Starting at the line holding "Solution: It reduces" and finishing at the line holding "Problem: What follows", transcribe the material exactly, keeping both ends but no pictures.

[Start of section]

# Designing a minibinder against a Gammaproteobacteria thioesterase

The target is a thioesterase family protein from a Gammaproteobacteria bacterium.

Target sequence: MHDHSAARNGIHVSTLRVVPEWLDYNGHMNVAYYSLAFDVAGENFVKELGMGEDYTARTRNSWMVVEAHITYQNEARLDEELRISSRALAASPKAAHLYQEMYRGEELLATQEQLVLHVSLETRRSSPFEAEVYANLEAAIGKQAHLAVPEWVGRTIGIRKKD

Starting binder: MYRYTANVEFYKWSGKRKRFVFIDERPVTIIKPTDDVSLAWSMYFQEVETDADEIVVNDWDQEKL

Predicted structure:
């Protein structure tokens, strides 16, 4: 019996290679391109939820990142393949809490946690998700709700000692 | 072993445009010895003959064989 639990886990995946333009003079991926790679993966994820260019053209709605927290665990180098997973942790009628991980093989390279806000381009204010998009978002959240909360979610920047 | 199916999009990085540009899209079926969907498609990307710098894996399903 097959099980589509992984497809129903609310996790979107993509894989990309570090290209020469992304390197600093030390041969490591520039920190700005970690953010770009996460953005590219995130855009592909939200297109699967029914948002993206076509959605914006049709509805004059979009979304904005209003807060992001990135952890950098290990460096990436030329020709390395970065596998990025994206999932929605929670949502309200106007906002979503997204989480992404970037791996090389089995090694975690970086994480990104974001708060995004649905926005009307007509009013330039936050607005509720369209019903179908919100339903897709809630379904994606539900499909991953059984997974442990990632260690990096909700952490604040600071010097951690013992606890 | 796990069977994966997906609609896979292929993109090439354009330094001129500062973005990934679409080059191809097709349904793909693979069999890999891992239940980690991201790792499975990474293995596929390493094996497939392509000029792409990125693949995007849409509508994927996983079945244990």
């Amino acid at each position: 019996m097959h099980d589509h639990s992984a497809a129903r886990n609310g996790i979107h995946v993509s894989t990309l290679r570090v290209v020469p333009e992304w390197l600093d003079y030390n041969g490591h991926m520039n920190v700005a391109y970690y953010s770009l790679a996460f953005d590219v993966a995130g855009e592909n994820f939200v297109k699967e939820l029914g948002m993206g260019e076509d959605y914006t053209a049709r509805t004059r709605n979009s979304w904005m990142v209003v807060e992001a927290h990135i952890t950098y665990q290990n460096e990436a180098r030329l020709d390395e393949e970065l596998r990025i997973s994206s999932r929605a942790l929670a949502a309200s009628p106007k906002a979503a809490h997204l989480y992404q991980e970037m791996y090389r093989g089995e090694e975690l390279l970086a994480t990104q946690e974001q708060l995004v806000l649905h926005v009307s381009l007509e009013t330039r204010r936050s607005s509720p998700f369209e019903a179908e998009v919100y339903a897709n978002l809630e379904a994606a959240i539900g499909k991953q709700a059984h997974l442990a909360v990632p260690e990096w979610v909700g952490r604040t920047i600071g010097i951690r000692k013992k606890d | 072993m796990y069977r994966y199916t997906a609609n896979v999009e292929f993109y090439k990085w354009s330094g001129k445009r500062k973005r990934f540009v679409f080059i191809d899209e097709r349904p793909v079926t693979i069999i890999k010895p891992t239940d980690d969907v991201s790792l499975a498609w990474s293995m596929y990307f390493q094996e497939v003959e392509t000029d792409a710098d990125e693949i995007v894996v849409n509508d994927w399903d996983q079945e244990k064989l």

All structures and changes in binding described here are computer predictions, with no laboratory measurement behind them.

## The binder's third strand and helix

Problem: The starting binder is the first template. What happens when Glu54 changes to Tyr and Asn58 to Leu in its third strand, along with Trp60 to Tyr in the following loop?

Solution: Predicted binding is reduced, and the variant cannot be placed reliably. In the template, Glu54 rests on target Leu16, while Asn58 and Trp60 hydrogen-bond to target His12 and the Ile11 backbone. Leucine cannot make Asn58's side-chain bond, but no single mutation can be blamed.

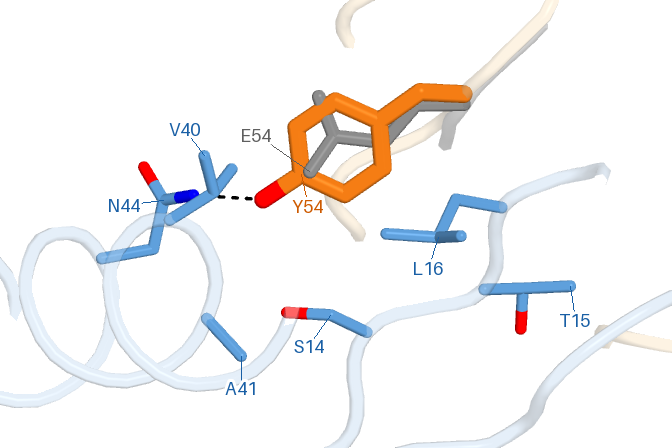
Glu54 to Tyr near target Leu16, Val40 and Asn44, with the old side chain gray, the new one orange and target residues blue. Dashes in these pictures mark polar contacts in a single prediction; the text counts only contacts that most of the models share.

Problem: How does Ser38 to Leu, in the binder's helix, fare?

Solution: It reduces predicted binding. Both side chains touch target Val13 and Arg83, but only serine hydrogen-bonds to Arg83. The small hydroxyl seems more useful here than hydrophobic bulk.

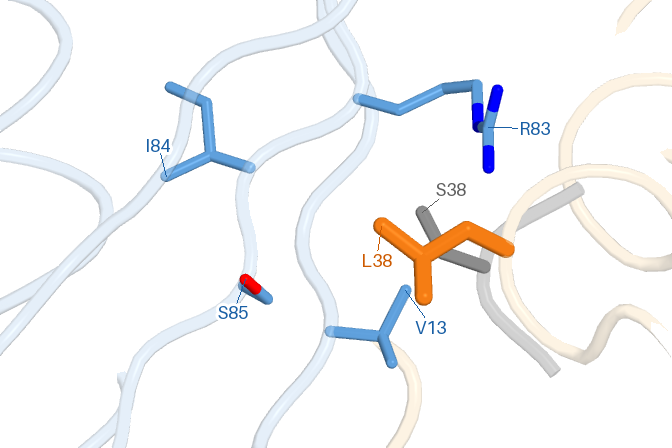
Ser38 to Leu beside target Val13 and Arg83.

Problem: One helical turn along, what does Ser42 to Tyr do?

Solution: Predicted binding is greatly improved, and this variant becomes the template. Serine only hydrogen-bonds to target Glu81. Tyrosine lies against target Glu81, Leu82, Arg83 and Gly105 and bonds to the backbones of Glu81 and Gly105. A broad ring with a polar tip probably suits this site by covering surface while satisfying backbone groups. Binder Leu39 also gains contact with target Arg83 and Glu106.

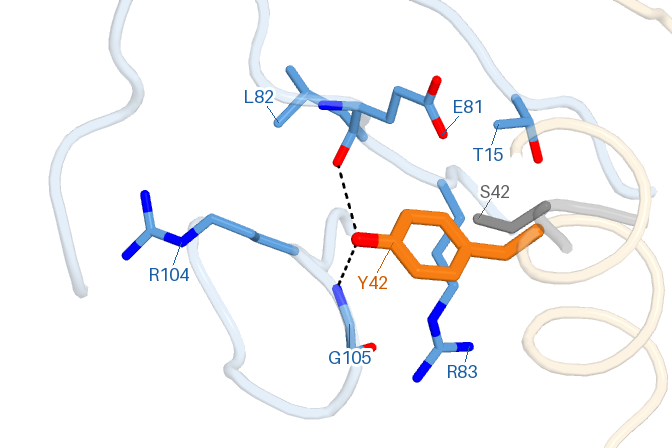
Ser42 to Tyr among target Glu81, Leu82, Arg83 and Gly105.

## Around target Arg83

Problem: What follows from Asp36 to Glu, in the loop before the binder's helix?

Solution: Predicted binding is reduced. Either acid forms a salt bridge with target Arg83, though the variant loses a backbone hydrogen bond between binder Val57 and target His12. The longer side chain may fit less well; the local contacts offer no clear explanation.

[End of section]

**Response area**
Solution: It reduces predicted binding. Both side chains touch target Val13 and Arg83, but only serine hydrogen-bonds to Arg83. The small hydroxyl seems more useful here than hydrophobic bulk.

Ser38 to Leu beside target Val13 and Arg83.

Problem: One helical turn along, what does Ser42 to Tyr do?

Solution: Predicted binding is greatly improved, and this variant becomes the template. Serine only hydrogen-bonds to target Glu81. Tyrosine lies against target Glu81, Leu82, Arg83 and Gly105 and bonds to the backbones of Glu81 and Gly105. A broad ring with a polar tip probably suits this site by covering surface while satisfying backbone groups. Binder Leu39 also gains contact with target Arg83 and Glu106.

Ser42 to Tyr among target Glu81, Leu82, Arg83 and Gly105.

## Around target Arg83

Problem: What follows from Asp36 to Glu, in the loop before the binder's helix?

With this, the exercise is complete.